What you have to do:
Leave out the images and output the records word for word.

Data for this task: Begin

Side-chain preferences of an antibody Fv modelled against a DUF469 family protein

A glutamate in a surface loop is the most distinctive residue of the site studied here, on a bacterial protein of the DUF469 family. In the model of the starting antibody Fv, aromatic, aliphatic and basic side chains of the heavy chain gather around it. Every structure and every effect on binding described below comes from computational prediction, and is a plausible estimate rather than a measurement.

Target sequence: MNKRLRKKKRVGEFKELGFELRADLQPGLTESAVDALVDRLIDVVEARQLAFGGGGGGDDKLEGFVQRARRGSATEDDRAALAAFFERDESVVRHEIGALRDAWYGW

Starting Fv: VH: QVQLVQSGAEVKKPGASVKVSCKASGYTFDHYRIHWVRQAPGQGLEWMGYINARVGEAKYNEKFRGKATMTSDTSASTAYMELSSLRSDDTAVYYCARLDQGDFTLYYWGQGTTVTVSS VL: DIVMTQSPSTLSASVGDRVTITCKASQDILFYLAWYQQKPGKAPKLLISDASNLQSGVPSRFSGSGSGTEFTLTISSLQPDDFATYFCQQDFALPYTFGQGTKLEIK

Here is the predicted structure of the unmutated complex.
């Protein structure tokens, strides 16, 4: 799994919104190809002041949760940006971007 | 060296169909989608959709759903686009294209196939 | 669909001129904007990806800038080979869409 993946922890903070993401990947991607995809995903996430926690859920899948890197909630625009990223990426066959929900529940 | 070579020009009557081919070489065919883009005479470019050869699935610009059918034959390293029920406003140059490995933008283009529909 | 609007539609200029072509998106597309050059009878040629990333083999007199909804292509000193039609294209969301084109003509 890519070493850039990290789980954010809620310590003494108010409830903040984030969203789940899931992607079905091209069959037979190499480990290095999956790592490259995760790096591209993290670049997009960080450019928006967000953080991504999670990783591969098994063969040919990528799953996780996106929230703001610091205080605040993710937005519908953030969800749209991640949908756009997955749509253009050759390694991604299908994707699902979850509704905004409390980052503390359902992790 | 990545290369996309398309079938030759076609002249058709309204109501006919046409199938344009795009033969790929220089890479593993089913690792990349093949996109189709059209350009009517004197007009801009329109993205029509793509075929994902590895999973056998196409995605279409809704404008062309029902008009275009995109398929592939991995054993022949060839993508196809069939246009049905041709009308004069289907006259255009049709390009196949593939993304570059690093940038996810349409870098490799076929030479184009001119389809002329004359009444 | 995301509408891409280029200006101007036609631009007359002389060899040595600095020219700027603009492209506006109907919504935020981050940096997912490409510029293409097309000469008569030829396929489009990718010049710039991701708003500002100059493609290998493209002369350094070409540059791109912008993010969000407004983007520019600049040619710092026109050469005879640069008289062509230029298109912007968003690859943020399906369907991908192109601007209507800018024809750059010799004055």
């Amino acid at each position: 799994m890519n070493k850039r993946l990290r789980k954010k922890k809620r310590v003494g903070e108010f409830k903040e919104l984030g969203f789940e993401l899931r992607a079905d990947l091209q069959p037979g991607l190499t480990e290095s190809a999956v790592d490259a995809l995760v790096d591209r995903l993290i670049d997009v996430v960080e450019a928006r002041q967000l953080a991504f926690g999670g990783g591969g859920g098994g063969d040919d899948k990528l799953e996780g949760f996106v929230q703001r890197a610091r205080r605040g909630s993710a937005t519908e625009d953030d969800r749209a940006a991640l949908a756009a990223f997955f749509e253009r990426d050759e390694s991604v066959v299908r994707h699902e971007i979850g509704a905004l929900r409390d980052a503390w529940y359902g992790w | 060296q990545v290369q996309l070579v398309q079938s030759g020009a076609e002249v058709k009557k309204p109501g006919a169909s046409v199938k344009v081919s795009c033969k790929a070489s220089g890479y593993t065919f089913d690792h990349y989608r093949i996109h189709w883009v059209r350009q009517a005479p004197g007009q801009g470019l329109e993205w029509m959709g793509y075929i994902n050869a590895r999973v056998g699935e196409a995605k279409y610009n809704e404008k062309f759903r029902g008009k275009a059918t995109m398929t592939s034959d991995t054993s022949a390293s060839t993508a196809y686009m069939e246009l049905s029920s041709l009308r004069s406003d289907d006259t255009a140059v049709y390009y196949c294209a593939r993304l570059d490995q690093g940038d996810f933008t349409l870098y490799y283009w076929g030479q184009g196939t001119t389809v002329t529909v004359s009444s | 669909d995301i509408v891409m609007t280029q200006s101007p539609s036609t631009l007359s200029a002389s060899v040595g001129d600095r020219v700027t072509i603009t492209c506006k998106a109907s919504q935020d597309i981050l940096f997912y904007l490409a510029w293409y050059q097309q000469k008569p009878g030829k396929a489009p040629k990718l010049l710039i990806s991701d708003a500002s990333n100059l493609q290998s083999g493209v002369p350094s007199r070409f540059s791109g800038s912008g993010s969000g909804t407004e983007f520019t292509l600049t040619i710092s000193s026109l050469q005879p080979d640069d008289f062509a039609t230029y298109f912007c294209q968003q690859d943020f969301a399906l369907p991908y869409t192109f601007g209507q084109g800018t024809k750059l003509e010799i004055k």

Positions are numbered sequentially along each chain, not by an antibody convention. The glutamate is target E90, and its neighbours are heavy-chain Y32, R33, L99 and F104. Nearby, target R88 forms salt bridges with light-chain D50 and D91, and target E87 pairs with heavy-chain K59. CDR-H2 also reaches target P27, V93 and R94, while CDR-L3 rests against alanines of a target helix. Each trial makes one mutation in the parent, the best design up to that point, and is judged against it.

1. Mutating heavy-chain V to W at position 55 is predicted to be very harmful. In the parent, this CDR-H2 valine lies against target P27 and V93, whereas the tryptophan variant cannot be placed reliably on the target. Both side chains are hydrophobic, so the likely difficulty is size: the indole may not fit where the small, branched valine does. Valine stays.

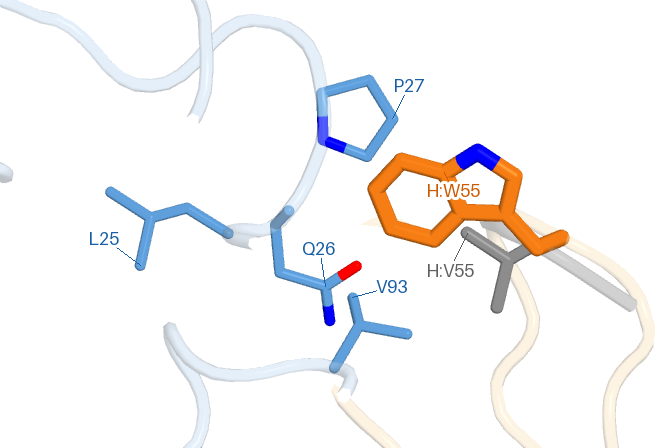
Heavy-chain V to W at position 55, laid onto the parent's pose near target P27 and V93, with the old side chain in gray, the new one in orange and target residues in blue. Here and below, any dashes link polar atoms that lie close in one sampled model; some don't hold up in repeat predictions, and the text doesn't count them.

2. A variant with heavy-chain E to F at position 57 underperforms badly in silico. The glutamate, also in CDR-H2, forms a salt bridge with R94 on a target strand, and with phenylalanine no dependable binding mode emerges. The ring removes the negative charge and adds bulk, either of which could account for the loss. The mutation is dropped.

Data for this task: End

Solution to this exercise:
Side-chain preferences of an antibody Fv modelled against a DUF469 family protein

A glutamate in a surface loop is the most distinctive residue of the site studied here, on a bacterial protein of the DUF469 family. In the model of the starting antibody Fv, aromatic, aliphatic and basic side chains of the heavy chain gather around it. Every structure and every effect on binding described below comes from computational prediction, and is a plausible estimate rather than a measurement.

Target sequence: MNKRLRKKKRVGEFKELGFELRADLQPGLTESAVDALVDRLIDVVEARQLAFGGGGGGDDKLEGFVQRARRGSATEDDRAALAAFFERDESVVRHEIGALRDAWYGW

Starting Fv: VH: QVQLVQSGAEVKKPGASVKVSCKASGYTFDHYRIHWVRQAPGQGLEWMGYINARVGEAKYNEKFRGKATMTSDTSASTAYMELSSLRSDDTAVYYCARLDQGDFTLYYWGQGTTVTVSS VL: DIVMTQSPSTLSASVGDRVTITCKASQDILFYLAWYQQKPGKAPKLLISDASNLQSGVPSRFSGSGSGTEFTLTISSLQPDDFATYFCQQDFALPYTFGQGTKLEIK

Here is the predicted structure of the unmutated complex.
């Protein structure tokens, strides 16, 4: 799994919104190809002041949760940006971007 | 060296169909989608959709759903686009294209196939 | 669909001129904007990806800038080979869409 993946922890903070993401990947991607995809995903996430926690859920899948890197909630625009990223990426066959929900529940 | 070579020009009557081919070489065919883009005479470019050869699935610009059918034959390293029920406003140059490995933008283009529909 | 609007539609200029072509998106597309050059009878040629990333083999007199909804292509000193039609294209969301084109003509 890519070493850039990290789980954010809620310590003494108010409830903040984030969203789940899931992607079905091209069959037979190499480990290095999956790592490259995760790096591209993290670049997009960080450019928006967000953080991504999670990783591969098994063969040919990528799953996780996106929230703001610091205080605040993710937005519908953030969800749209991640949908756009997955749509253009050759390694991604299908994707699902979850509704905004409390980052503390359902992790 | 990545290369996309398309079938030759076609002249058709309204109501006919046409199938344009795009033969790929220089890479593993089913690792990349093949996109189709059209350009009517004197007009801009329109993205029509793509075929994902590895999973056998196409995605279409809704404008062309029902008009275009995109398929592939991995054993022949060839993508196809069939246009049905041709009308004069289907006259255009049709390009196949593939993304570059690093940038996810349409870098490799076929030479184009001119389809002329004359009444 | 995301509408891409280029200006101007036609631009007359002389060899040595600095020219700027603009492209506006109907919504935020981050940096997912490409510029293409097309000469008569030829396929489009990718010049710039991701708003500002100059493609290998493209002369350094070409540059791109912008993010969000407004983007520019600049040619710092026109050469005879640069008289062509230029298109912007968003690859943020399906369907991908192109601007209507800018024809750059010799004055």
């Amino acid at each position: 799994m890519n070493k850039r993946l990290r789980k954010k922890k809620r310590v003494g903070e108010f409830k903040e919104l984030g969203f789940e993401l899931r992607a079905d990947l091209q069959p037979g991607l190499t480990e290095s190809a999956v790592d490259a995809l995760v790096d591209r995903l993290i670049d997009v996430v960080e450019a928006r002041q967000l953080a991504f926690g999670g990783g591969g859920g098994g063969d040919d899948k990528l799953e996780g949760f996106v929230q703001r890197a610091r205080r605040g909630s993710a937005t519908e625009d953030d969800r749209a940006a991640l949908a756009a990223f997955f749509e253009r990426d050759e390694s991604v066959v299908r994707h699902e971007i979850g509704a905004l929900r409390d980052a503390w529940y359902g992790w | 060296q990545v290369q996309l070579v398309q079938s030759g020009a076609e002249v058709k009557k309204p109501g006919a169909s046409v199938k344009v081919s795009c033969k790929a070489s220089g890479y593993t065919f089913d690792h990349y989608r093949i996109h189709w883009v059209r350009q009517a005479p004197g007009q801009g470019l329109e993205w029509m959709g793509y075929i994902n050869a590895r999973v056998g699935e196409a995605k279409y610009n809704e404008k062309f759903r029902g008009k275009a059918t995109m398929t592939s034959d991995t054993s022949a390293s060839t993508a196809y686009m069939e246009l049905s029920s041709l009308r004069s406003d289907d006259t255009a140059v049709y390009y196949c294209a593939r993304l570059d490995q690093g940038d996810f933008t349409l870098y490799y283009w076929g030479q184009g196939t001119t389809v002329t529909v004359s009444s | 669909d995301i509408v891409m609007t280029q200006s101007p539609s036609t631009l007359s200029a002389s060899v040595g001129d600095r020219v700027t072509i603009t492209c506006k998106a109907s919504q935020d597309i981050l940096f997912y904007l490409a510029w293409y050059q097309q000469k008569p009878g030829k396929a489009p040629k990718l010049l710039i990806s991701d708003a500002s990333n100059l493609q290998s083999g493209v002369p350094s007199r070409f540059s791109g800038s912008g993010s969000g909804t407004e983007f520019t292509l600049t040619i710092s000193s026109l050469q005879p080979d640069d008289f062509a039609t230029y298109f912007c294209q968003q690859d943020f969301a399906l369907p991908y869409t192109f601007g209507q084109g800018t024809k750059l003509e010799i004055k």

Positions are numbered sequentially along each chain, not by an antibody convention. The glutamate is target E90, and its neighbours are heavy-chain Y32, R33, L99 and F104. Nearby, target R88 forms salt bridges with light-chain D50 and D91, and target E87 pairs with heavy-chain K59. CDR-H2 also reaches target P27, V93 and R94, while CDR-L3 rests against alanines of a target helix. Each trial makes one mutation in the parent, the best design up to that point, and is judged against it.

1. Mutating heavy-chain V to W at position 55 is predicted to be very harmful. In the parent, this CDR-H2 valine lies against target P27 and V93, whereas the tryptophan variant cannot be placed reliably on the target. Both side chains are hydrophobic, so the likely difficulty is size: the indole may not fit where the small, branched valine does. Valine stays.

Heavy-chain V to W at position 55, laid onto the parent's pose near target P27 and V93, with the old side chain in gray, the new one in orange and target residues in blue. Here and below, any dashes link polar atoms that lie close in one sampled model; some don't hold up in repeat predictions, and the text doesn't count them.

2. A variant with heavy-chain E to F at position 57 underperforms badly in silico. The glutamate, also in CDR-H2, forms a salt bridge with R94 on a target strand, and with phenylalanine no dependable binding mode emerges. The ring removes the negative charge and adds bulk, either of which could account for the loss. The mutation is dropped.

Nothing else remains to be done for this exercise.